The running was pretty relaxed, although it takes some getting used to the 400s.

But more, I wanted to post separately CG’s comment to that post and respond because I think she makes good points (I admit some typos.) She writes,

“i had to read your intro ¶ a few times to comprehend- i’m sure it’s just that i’m slow (mentally, too), and it wasn’t the grammatical errors, as i’m a neophyte there.

“i’ve wondered if it’s your ego that’s kept you out of much speed training and racing in the past few years. you’ve said you’ve had this-that-and-the-other issues, but i wonder if it’s just the fear of not running the times you used to that’s kept you away. when i was out on the track earlier today, i thought that someone like you, who (to your credit) has had very consistent race performances in the past might be intimidated when he shows up to a track workout and can no longer perform (even alone).

“it makes someone like you more like “one of us”. there a number of guys (and women) in your age group who run around your current race times out here on the island. but one thing i’ve noticed is that they deal with frequent ‘sub-par’ performances and ‘glorified training runs’ as part of a larger goal.

“the one thing that came to me as i putzed around the track this evening was that if you stop racing, you will hasten your decline even further (this is actually not a new “epiphany” for me- just something i re-acknowledge, as married folks re-acknowledge why they love their spouses). age is not working in your favor. that goes for the dilettantes such as myself, as well as the “racers” such as you.

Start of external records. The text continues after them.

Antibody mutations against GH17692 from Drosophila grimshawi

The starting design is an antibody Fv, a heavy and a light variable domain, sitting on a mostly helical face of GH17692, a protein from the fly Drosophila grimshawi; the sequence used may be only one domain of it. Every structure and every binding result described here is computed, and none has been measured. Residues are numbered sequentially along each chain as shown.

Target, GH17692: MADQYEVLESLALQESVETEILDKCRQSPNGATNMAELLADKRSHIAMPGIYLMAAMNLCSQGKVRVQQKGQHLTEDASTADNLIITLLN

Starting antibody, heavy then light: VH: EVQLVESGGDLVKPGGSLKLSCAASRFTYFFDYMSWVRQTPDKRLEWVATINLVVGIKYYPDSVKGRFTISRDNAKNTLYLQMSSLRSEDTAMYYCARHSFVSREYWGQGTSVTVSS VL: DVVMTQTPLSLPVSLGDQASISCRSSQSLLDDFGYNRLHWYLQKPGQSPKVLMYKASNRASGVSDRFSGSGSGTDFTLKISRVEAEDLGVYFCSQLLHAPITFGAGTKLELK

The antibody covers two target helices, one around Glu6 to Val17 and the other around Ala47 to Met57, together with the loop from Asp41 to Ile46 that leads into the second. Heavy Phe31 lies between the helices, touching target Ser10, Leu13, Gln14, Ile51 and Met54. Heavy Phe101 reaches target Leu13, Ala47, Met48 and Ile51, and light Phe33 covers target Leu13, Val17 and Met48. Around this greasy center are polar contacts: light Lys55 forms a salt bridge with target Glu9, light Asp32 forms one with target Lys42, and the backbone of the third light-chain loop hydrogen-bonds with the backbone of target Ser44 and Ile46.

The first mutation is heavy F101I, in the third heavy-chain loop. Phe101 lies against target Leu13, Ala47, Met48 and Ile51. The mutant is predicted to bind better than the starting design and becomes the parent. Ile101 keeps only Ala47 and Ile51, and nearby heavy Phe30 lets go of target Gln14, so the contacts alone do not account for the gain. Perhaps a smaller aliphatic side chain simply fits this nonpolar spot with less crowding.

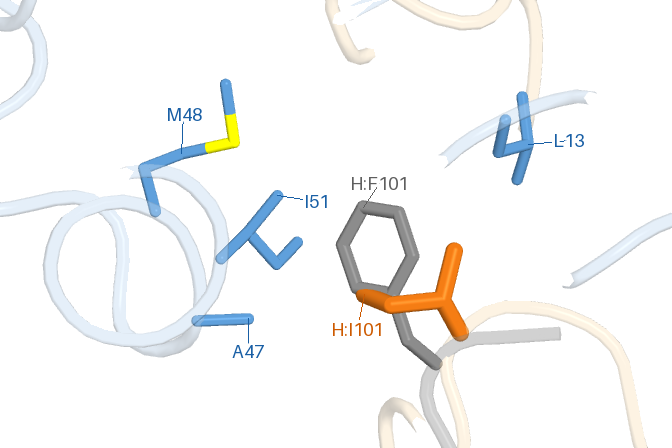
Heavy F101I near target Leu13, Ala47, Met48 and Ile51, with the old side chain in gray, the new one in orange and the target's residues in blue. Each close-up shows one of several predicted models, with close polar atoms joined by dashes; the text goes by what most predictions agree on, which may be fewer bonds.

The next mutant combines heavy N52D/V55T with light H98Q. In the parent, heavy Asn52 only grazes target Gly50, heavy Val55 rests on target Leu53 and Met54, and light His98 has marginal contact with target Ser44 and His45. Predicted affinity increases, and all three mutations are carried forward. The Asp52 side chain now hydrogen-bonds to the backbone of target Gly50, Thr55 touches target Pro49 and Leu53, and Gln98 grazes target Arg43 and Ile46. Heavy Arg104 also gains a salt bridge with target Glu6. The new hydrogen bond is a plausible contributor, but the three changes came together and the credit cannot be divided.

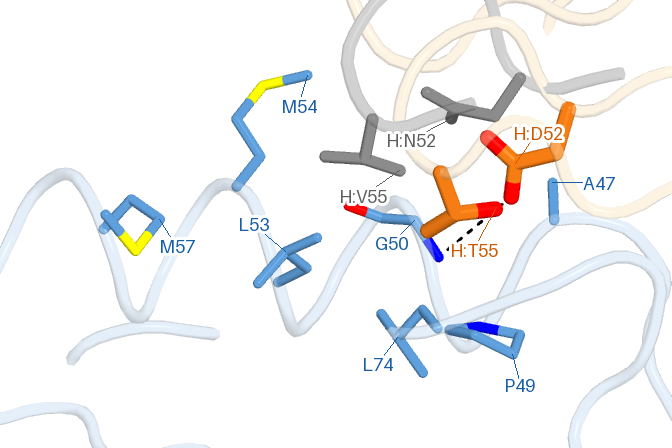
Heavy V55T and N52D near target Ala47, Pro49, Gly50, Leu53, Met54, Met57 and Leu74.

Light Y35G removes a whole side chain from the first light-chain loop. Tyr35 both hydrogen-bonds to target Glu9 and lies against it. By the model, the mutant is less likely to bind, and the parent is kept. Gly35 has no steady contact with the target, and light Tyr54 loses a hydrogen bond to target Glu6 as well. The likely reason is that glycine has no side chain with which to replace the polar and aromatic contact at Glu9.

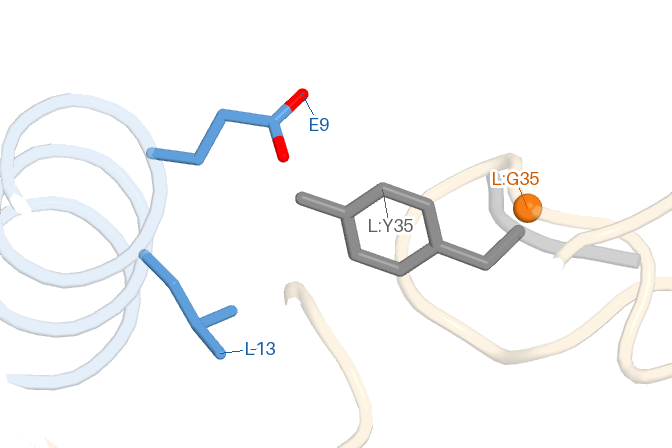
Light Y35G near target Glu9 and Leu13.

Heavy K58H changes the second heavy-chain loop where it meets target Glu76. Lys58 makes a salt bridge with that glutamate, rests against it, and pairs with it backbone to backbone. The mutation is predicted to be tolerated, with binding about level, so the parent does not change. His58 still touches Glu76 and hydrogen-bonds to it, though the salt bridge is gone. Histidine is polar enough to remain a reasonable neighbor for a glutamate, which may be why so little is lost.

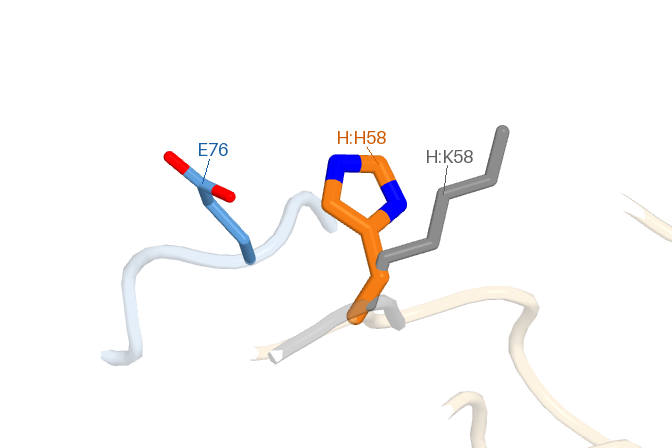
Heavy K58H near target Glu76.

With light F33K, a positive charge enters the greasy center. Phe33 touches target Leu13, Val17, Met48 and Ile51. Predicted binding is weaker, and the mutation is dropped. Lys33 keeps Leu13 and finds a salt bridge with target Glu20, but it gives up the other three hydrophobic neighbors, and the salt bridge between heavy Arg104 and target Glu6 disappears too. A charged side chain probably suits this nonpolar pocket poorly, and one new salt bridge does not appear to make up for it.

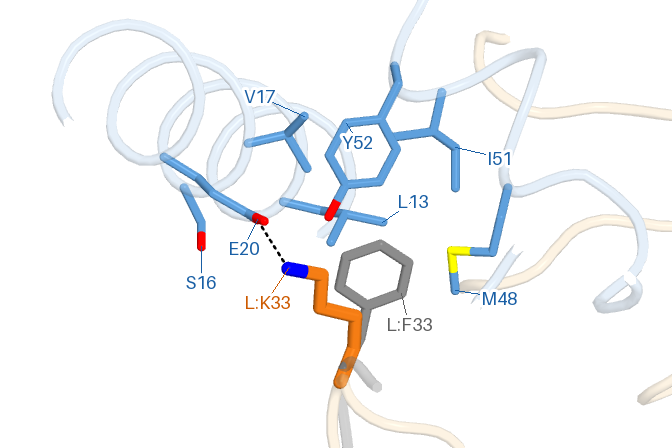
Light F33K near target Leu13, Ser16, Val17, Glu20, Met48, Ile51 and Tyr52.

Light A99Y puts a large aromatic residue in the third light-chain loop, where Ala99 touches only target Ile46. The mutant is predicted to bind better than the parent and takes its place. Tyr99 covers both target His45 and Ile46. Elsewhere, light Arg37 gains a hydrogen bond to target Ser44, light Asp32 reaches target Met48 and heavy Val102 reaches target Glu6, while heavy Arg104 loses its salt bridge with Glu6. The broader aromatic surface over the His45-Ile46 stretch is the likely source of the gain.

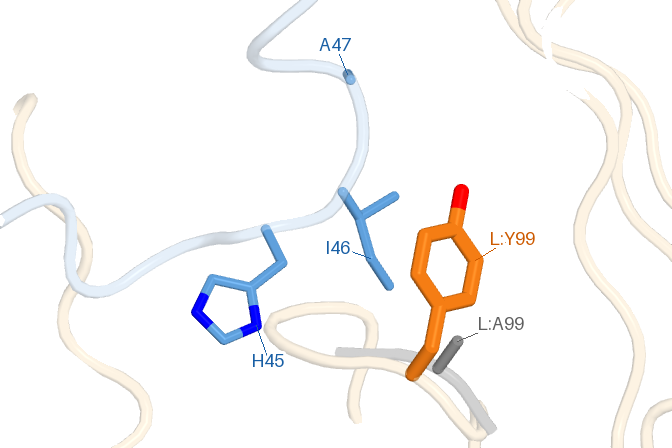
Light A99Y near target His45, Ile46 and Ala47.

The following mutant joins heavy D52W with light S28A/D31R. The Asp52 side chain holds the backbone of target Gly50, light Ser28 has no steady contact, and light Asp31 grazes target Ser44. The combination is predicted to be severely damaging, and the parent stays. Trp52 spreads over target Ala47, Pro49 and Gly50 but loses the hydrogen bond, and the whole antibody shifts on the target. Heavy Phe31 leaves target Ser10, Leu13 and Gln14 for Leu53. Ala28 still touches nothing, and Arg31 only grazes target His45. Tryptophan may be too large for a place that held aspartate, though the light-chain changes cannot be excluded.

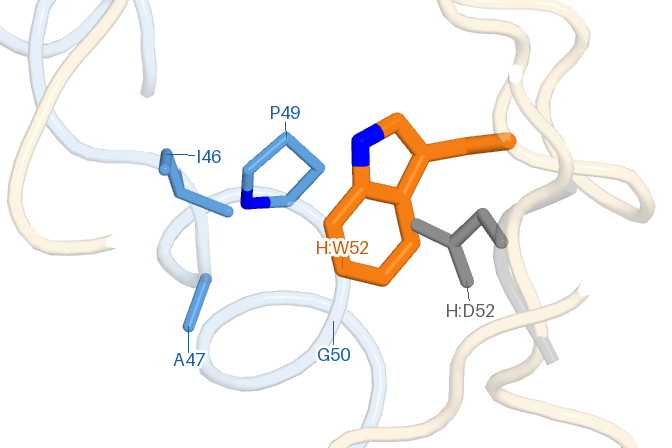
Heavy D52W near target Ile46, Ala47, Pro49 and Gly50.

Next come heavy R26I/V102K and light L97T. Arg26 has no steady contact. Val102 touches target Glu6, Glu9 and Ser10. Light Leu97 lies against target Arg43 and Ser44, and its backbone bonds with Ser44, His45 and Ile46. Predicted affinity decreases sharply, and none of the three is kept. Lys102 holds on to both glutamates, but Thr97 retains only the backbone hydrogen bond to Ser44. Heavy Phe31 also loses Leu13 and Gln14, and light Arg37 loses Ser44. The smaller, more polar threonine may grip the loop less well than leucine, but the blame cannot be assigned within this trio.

“i would put to you, “what are your racing goals?” if it’s to run longer races, then adopt that sort of plan. if shorter (and that’s what i would pursue in your position), then adopt a more speed-focused one. running daniels’ paces for track workouts may cut it for longer stuff. even if that’s your goal, i’d say run your track workouts with other guys b/c i’ve noticed over the past few years that you have a tough time completing your projected workouts. i’m not sure there’s a one where you got through the whole thing. that said, maybe you should meet up w/guys like mark t who are around your pace now and could push you to complete the sets.

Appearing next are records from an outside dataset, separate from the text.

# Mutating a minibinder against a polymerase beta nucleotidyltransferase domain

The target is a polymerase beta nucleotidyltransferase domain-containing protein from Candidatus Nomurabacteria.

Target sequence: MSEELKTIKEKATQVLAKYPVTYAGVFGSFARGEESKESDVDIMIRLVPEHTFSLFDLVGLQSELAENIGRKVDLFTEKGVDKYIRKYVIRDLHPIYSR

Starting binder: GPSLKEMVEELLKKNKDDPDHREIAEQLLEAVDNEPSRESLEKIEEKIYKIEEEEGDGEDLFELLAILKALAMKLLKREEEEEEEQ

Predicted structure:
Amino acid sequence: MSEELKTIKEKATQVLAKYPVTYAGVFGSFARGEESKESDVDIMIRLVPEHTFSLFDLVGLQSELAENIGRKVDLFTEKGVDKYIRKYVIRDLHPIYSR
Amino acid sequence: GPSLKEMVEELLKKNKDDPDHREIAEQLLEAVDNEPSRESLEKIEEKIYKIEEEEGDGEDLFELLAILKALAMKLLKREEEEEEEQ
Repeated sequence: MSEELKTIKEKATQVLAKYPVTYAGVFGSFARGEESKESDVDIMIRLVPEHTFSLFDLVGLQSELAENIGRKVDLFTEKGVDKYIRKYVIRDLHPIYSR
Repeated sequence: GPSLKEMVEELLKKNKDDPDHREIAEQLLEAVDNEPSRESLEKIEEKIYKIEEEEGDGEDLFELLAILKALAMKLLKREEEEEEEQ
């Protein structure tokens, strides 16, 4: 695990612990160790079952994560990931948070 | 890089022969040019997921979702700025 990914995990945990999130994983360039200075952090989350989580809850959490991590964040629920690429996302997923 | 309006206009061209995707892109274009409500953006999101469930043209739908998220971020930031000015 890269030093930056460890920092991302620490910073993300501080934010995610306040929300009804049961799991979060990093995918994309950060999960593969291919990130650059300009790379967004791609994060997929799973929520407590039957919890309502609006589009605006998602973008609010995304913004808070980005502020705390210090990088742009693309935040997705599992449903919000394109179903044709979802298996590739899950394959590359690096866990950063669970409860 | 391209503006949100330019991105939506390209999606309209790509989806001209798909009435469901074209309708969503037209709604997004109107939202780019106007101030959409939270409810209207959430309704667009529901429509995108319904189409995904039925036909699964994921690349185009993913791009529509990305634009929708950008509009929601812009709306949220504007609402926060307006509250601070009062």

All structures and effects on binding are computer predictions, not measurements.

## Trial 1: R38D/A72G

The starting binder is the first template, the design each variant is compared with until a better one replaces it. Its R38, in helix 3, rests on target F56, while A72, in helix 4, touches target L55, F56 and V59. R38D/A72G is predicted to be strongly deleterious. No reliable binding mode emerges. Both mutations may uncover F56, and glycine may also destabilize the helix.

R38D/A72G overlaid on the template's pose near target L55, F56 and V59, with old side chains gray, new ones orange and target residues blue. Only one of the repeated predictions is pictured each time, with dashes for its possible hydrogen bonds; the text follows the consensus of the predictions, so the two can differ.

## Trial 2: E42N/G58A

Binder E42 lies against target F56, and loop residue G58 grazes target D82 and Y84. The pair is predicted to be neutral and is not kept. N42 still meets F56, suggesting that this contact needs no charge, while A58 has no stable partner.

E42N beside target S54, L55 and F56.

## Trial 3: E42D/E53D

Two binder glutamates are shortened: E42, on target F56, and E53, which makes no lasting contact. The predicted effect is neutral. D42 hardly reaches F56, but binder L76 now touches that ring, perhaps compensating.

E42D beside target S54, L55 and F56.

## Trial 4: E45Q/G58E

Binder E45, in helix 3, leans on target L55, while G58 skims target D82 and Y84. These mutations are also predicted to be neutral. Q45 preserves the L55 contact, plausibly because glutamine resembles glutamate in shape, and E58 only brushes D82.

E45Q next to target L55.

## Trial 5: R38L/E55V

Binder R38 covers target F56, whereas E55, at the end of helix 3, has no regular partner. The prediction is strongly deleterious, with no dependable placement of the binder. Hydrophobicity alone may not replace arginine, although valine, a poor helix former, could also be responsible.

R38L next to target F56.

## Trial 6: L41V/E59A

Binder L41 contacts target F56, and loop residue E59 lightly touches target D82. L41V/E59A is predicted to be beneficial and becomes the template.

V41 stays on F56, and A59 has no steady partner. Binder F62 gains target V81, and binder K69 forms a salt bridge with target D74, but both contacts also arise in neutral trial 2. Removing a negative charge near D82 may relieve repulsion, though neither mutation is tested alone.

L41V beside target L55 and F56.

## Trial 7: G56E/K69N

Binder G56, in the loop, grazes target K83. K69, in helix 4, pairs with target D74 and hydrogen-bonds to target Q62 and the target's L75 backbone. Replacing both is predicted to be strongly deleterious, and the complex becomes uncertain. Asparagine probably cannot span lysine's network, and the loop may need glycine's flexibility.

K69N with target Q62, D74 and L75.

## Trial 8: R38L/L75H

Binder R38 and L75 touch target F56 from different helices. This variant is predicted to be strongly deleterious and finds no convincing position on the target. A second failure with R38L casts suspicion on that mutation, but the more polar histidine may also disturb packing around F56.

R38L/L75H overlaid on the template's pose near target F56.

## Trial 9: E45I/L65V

“but if your goal is to set some westchester 50+ records, you’d best work a bit harder. focus on the mile or another middle distance event. do the speed training for that. it’s another level than daniels and may help you at longer stuff eventually. find some guys to push you on the track. keep up a weekly, but slow, longerish run.

“my two. slow. cents.”

Ego plays a role. But I don’t know that it’s kept me from training. In fact ego may be preventing me from racing as much as I might for fear of falling short of my expectations. So I may make excuses for not doing the work and then justify not racing on the ground that I haven’t done the work. She’s right that the more I think along those lines and the more comfortable I am with just sleeping in the faster the decline.

In my defense, my work situation is such that I don’t often get the chance to run afterward. But cutting against that is that there’s no reason I can’t get up earlier than I do and run before. In the latter stages of winter, I got better at that, often heading down to the treadmill for 30 or 40 minutes.

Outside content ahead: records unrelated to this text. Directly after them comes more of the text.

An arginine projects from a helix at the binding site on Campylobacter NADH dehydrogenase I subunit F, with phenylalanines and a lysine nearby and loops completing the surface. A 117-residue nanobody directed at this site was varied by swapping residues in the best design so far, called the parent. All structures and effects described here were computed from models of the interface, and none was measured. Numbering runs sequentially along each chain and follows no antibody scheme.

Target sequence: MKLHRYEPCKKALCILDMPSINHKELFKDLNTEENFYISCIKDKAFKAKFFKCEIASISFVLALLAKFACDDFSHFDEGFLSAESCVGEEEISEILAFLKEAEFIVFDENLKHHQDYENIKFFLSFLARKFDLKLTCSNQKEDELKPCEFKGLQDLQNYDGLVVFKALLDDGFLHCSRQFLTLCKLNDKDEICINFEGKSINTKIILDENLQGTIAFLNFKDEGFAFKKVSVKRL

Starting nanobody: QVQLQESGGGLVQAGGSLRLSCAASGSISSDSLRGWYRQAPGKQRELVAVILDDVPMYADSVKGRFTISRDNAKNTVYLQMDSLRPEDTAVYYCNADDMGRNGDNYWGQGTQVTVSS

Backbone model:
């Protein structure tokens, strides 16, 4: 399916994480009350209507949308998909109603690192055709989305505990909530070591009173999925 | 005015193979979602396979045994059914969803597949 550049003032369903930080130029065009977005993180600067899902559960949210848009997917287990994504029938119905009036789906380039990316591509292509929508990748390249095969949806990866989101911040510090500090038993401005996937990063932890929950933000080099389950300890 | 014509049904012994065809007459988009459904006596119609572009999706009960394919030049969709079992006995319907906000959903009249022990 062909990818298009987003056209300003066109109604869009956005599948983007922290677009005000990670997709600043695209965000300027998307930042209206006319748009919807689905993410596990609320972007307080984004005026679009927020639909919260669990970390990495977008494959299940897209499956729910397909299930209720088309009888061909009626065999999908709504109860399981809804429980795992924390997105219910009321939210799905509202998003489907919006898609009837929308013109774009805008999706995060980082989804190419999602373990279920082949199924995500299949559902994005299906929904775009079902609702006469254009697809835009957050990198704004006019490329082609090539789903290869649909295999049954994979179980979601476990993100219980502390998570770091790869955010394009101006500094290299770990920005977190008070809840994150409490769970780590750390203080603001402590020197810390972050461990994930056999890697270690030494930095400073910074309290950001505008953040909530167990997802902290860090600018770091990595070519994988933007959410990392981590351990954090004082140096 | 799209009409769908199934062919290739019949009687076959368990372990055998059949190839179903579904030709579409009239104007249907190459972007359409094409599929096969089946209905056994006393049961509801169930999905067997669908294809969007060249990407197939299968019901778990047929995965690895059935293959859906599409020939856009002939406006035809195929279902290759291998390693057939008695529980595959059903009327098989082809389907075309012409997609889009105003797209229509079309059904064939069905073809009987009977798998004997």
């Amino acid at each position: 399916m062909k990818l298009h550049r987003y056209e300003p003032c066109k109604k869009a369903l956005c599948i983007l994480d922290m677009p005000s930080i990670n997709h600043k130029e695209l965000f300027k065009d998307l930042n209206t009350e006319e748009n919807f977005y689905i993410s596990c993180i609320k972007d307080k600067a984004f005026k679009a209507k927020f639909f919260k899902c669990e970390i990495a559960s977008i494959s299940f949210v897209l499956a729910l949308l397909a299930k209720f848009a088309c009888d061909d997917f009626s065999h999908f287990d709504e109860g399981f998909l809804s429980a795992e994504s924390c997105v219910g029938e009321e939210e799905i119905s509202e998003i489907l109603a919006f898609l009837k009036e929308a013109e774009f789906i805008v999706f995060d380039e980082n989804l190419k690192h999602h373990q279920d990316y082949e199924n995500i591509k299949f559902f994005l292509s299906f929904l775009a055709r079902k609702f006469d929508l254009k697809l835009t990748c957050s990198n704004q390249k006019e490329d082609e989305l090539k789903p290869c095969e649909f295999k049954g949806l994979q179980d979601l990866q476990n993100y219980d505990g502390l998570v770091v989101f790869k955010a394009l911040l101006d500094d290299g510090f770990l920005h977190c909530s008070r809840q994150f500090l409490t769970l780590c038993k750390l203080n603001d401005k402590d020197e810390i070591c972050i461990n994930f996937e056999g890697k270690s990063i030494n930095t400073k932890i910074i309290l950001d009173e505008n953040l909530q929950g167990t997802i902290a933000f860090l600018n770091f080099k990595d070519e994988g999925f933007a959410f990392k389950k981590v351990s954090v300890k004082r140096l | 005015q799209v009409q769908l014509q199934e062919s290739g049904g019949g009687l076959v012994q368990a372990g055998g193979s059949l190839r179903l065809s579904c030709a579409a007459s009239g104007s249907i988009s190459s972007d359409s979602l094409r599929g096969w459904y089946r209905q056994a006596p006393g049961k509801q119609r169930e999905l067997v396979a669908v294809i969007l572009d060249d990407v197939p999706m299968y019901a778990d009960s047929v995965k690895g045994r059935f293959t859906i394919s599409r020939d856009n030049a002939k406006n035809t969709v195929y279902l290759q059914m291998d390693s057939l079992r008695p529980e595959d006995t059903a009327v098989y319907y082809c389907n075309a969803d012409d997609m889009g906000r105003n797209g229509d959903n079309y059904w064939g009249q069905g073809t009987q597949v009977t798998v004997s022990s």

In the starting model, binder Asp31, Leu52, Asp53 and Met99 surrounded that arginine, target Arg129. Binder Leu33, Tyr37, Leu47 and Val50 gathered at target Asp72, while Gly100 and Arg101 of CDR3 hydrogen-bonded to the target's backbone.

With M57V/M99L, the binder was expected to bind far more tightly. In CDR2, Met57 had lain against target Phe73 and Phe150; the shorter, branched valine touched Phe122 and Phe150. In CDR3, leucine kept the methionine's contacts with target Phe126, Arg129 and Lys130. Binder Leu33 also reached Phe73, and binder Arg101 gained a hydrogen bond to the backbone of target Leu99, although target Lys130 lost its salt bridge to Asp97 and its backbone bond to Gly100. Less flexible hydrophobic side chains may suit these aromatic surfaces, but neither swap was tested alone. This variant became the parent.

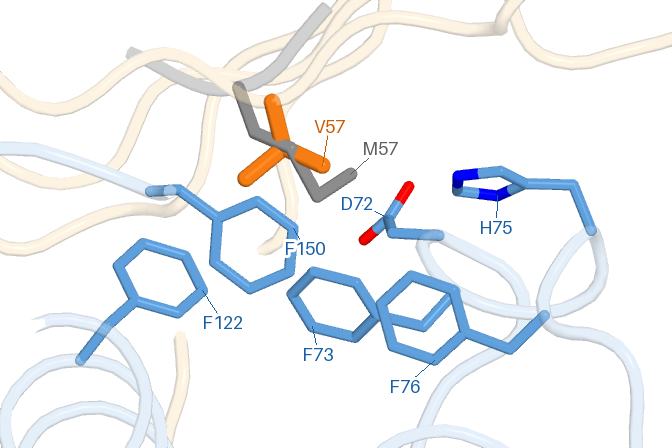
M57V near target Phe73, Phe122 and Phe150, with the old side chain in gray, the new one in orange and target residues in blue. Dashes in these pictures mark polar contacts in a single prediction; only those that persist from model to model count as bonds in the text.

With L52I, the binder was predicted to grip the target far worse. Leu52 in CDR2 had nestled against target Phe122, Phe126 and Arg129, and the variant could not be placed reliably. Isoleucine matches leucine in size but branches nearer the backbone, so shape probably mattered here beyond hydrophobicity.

She’s surely right that I need to decide what racing goals I have as that demands decisions on what need to be done to reach them. She’s probably right on the substance that I might do better focusing on shorter stuff, 5Ks and 10Ks and the like. As a practical matter, that makes sense since there are more of them than HMs around (and I expect to do the Loucks 5K in a couple of weeks).

When I spoke of Sound Shore, I noted that coaching was an excuse for structuring my own training, a win/win. (And I know there are those who took exception to my approach.) The Repeats yesterday were part of doing that, i.e., looking at where things stood and trying to specifically address them.

She’s right that it would be good to join with others for speed work, but that’s just not practical. I disagree about Daniels if only because his approach is useful for any racing distance. It’s just the types of workouts and the frequency of various types that vary. But, yes, if my goal is 5Ks and 10Ks and the like, a greater dosage of the faster types of training (Repeats and Intervals) over the slower types (Tempos) is in order.

 All-in-all, quite helpful. I’m feeling more comfortable about finding my Goldilocks LR pace and can mix that up with the harder (for me) runs I do with Warren Street or at the Rockies. mix in some serious speed work. To be clear, I don’t view speed work as a miracle cure in isolation. I view it in the context of the disconnect between the speed I can maintain in a long run and the speed I can achieve in a race (albeit using only the single data-point of the recent 15K). It may be for naught. And injuries may lay me low. We shall see.